Myanmar media outlets enter new era
Burgeoning press walks fine line due to state censorship
After more than a year of civilian rule in Myanmar, the country’s media has started to emerge from a climate of fear and suppression. But as the country’s media sector grows rapidly, there are still challenges facing the industry in this newly opened nation now embracing modern times.
“[The] Press Freedom Index’s ranking said that Myanmar climbed up to 144th place in 2015 compared with 174th five years earlier,” Thiha Saw of the Myanmar Press Council told The Nation in Yangon. “But we still have a long way to go.”
Still, Myanmar’s media has been liberated from “crazy government censorship”, a term Thiha Saw used to describe the then military government’s requirement that all newspaper content needed to be approved by the Ministry of Information. The extreme censorship lasted until media reform in August 2012 under the navigation of reformist ex-president Thein Sein.
With election dominance of Aung San Suu Kyi’s National League for Democracy (NLD) in 2015, the media has experienced a more friendly environment. There used to be only three state-owned newspapers in the country but after 2012, 16 dailies emerged and now hundreds of publications have sprouted around the country.
Also, private broadcasting organisations have stepped out of the shadow of production houses while online media is also progressing nicely. Telco Norwegian Telenor’s ads are seen everywhere, indicating people’s strong engagement with social media, particularly Facebook and Viber.
The media rise is hitched to the high level of political enthusiasm running through the veins of long-suppressed Myanmar people.
“Politics is my thing. I like to discuss it with my friends and follow up political news,” said 22-year-old tourism student Oak Gyi.
“Although active online, I also like to grab physical newspapers,” he told The Nation via Facebook chat. “I also prefer private newspapers over the state-owned [papers]. I think they have more variety of content and are more informative.”
Despite all the positives, private newspapers still find it hard to survive given all the competition.
Lut Latt Soe is chief editor at the People’s Age Journal, which was founded in 2010 by her father, ex-NLD member and journalist Maung Wunntha.
“My father was a well-known political commentator, to the point that the military sometimes could not turn his editorial down,” Lut Latt Soe said. “But his popularity alone did not do [enough]. In 2015, we had to shut our printing operation and turn to the online platform only. We can’t stand with insufficient advertisements.”
Other newspapers share Lut Latt Soe’s sentiments. Private newspapers are not alone in driving the competition in the industry. State-owned papers are still a factor, such as the Global New Light of Myanmar, whose free copies are even found at Yangon International Airport.
“The states newspapers often have large circulations of around 2 to 3 million copies,” explained Kyaw Swar Min, general secretary of the Myanmar Journalists Association. “Thus, they are able to attract more advertisements and can be sold at low costs.”

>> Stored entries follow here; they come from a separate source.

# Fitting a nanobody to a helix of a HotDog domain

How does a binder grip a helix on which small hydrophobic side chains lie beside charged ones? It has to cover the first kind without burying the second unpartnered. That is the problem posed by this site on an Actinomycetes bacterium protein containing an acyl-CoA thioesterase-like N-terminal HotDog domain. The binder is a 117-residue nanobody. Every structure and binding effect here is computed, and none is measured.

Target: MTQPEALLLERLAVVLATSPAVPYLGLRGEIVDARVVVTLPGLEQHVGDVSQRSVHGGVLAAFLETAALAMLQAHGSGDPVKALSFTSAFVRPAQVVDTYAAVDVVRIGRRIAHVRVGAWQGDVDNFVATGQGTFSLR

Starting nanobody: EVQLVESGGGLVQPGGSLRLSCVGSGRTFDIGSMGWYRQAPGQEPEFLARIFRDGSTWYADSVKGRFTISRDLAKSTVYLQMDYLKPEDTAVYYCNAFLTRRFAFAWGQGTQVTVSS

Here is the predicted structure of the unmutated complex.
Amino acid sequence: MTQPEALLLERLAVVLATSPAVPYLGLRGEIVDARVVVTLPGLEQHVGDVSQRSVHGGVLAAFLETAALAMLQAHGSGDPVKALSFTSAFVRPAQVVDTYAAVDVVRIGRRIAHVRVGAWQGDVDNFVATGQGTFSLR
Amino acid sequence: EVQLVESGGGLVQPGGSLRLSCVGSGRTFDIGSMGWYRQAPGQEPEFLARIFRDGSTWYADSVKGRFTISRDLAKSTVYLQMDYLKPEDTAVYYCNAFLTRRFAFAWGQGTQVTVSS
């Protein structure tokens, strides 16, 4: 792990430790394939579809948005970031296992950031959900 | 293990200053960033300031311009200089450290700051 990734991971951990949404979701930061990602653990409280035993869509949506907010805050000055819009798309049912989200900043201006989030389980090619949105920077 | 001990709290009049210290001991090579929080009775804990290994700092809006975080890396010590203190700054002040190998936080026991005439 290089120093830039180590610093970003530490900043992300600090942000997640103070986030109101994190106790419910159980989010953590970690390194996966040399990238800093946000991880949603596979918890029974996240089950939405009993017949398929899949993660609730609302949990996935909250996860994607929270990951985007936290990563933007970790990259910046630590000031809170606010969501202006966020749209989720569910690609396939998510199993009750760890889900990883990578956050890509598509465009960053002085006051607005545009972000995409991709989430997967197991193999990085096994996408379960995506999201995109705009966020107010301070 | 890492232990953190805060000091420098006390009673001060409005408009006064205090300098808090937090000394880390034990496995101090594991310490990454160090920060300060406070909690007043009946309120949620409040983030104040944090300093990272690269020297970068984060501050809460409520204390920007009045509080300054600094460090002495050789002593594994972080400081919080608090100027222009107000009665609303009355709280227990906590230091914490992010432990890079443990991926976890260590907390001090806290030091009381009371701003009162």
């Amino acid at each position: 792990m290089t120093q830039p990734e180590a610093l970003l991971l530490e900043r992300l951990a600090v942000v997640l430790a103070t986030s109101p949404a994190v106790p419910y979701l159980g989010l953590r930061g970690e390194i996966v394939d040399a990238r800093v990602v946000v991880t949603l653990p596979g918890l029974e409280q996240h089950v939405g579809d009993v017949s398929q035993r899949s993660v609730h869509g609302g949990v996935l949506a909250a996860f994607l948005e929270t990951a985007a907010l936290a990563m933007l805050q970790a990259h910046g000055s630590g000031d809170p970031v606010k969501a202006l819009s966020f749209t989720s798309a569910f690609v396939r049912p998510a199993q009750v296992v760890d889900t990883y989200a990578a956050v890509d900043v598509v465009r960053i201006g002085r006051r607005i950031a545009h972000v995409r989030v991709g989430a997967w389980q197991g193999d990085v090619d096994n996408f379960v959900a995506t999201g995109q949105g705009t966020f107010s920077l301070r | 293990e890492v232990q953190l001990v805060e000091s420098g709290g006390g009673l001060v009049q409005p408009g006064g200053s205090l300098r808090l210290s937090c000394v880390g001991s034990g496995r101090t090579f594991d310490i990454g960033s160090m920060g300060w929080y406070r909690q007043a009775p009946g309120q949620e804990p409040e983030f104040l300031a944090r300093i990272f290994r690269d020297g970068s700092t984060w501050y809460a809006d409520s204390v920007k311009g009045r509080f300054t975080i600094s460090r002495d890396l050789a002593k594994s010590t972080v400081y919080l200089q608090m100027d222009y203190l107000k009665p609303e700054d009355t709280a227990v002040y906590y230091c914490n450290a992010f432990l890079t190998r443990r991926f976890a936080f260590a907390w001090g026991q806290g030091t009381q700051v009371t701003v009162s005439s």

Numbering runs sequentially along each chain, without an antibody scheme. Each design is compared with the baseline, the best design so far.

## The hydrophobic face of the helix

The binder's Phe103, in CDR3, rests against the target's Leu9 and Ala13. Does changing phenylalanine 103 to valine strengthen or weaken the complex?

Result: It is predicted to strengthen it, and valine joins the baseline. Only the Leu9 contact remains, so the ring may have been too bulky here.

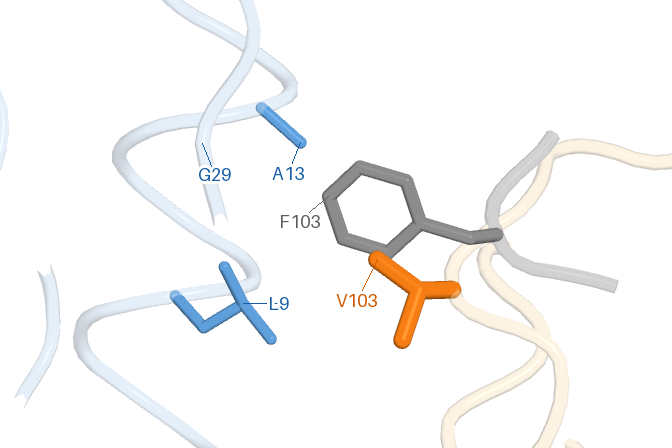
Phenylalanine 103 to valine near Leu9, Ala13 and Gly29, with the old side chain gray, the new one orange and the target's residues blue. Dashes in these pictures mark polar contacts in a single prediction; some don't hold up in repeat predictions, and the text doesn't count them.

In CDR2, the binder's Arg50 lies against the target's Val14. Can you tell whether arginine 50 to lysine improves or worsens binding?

For local newspapers the opposite is true. They have smaller circulations, attract less advertisements and need to be sold at higher prices. “So many of them are finished,” Kyaw Swar Min said.
On the broadcasting front, self-exiled outlets still operate abroad. Outlets such as the Democratic Voice of Burma (DVB), which has operated outside the country since 1992. Its headquarters is in Chiang Mai and its broadcasting is done in Oslo, Norway. But at least it now has an office in Yangon where it produces online content.
Although DVB, a non-profit organisation, is popular among Myanmar households for its exclusive contents, it is technically not allowed by the Myanmar government.
“That is why the DVB’s productions have to be done abroad,” Thiha Saw said. “The Broadcasting Law draft, if enacted, would also not likely grant a licence to some self-exiled outlets like the DVB and the Mizzima News.”
The law draft is one among a host of laws hindering the media’s development in this post-military and relatively freer era. For instance, Thiha Saw said, section 66(d) of Telecommunications Law is a defamation law that has been prominently used against online commentators, journalists and activists. On a number of occasions, Myanmar police have enforced it arbitrarily without taking cases to the courts.
In November last year, the law was used to jail two top figures from the Eleven Media Group landed in jail after the outlet published a report on alleged graft involving Yangon Chief Minister Phyo Min Thien. After two bail requests were denied, the Eleven Media Group decided to publish an apology for running the story.
Other restrictive laws include section 500 of the Myanmar Penal Code, which also concerns defamation, and can result in people being jailed for up to seven years, and the colonial-era Official Secret Act. That legislation lead to jail terms of 15 years for revelling what is regarded as governmental confidential information, Thiha Saw said.
“The latter law also exists in other ex-British colonies like India or Malaysia, but they are civil laws, meaning offenders are punished financially,” he said “But here in Myanmar, it’s criminal, meaning that [law] breakers have to go to jail.”
Amid these constraints, media organisations are trying their best to boost the reporting atmosphere. The Myanmar Press Council performs self-regulation by directly receiving complaints from media consumers. It has also established standard operating procedures to guide journalists, and has engaged lawyer networks to provide legal protection for journalist.